Work instructions: Your job is to report every line of the entries that has "predictions".

Information provided:
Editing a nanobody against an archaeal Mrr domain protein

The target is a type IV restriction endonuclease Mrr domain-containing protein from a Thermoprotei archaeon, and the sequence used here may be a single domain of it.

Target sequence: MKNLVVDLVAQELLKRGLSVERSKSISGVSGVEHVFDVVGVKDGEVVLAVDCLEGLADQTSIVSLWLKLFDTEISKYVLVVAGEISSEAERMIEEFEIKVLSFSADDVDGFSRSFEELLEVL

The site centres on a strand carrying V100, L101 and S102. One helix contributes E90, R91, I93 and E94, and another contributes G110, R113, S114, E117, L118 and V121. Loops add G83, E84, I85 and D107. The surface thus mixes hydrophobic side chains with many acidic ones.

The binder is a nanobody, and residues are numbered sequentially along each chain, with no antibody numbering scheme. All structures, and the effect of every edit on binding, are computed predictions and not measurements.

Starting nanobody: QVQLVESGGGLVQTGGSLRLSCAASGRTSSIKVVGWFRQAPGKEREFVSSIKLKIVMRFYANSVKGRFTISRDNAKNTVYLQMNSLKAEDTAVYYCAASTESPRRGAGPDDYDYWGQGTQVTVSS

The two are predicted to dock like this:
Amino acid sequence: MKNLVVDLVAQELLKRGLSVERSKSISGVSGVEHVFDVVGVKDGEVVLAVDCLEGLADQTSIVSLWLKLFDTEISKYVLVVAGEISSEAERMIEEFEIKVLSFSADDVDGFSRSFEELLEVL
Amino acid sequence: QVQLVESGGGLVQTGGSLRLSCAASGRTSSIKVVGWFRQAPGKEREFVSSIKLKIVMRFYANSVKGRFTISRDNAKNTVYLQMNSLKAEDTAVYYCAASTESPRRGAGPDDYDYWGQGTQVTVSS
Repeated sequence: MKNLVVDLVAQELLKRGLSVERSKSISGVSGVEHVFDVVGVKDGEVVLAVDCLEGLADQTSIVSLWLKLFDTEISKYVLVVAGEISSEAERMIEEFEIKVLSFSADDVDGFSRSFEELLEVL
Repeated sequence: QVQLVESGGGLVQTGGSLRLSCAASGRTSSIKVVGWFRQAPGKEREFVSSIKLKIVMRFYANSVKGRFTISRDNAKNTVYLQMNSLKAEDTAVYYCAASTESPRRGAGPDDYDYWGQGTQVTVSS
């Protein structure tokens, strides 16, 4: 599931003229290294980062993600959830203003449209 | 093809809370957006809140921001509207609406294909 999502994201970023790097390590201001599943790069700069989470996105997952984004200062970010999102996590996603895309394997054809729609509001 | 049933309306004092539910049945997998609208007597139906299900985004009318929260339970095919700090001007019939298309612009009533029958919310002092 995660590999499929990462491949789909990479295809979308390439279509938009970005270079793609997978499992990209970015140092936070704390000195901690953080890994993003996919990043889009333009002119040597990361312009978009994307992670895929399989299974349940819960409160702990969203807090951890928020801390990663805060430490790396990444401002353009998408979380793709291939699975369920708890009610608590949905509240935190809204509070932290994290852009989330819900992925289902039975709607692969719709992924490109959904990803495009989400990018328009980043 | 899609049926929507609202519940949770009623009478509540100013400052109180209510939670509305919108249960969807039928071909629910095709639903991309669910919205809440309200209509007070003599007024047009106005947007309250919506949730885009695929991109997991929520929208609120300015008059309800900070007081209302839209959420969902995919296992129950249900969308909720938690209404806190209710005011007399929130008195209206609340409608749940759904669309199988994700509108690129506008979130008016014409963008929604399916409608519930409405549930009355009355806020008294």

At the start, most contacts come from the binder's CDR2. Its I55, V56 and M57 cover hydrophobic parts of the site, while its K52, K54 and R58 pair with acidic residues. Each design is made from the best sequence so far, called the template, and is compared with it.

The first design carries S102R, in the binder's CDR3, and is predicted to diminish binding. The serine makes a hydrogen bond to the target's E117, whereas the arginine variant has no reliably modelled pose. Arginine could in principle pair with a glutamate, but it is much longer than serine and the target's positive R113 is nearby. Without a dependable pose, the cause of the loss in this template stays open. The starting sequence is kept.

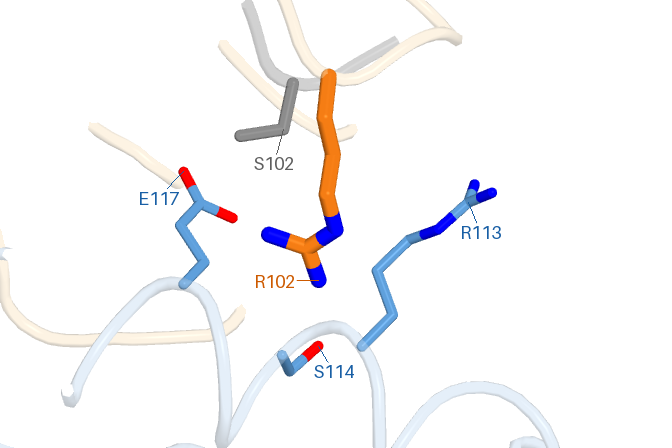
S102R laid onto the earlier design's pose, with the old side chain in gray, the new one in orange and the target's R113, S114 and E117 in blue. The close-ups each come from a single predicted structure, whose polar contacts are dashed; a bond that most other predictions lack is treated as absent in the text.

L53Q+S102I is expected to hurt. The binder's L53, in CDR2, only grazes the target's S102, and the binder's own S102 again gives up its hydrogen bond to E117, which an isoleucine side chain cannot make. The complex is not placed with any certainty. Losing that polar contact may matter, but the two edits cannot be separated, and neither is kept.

Exercise answer:
The binder is a nanobody, and residues are numbered sequentially along each chain, with no antibody numbering scheme. All structures, and the effect of every edit on binding, are computed predictions and not measurements.
S102R laid onto the earlier design's pose, with the old side chain in gray, the new one in orange and the target's R113, S114 and E117 in blue. The close-ups each come from a single predicted structure, whose polar contacts are dashed; a bond that most other predictions lack is treated as absent in the text.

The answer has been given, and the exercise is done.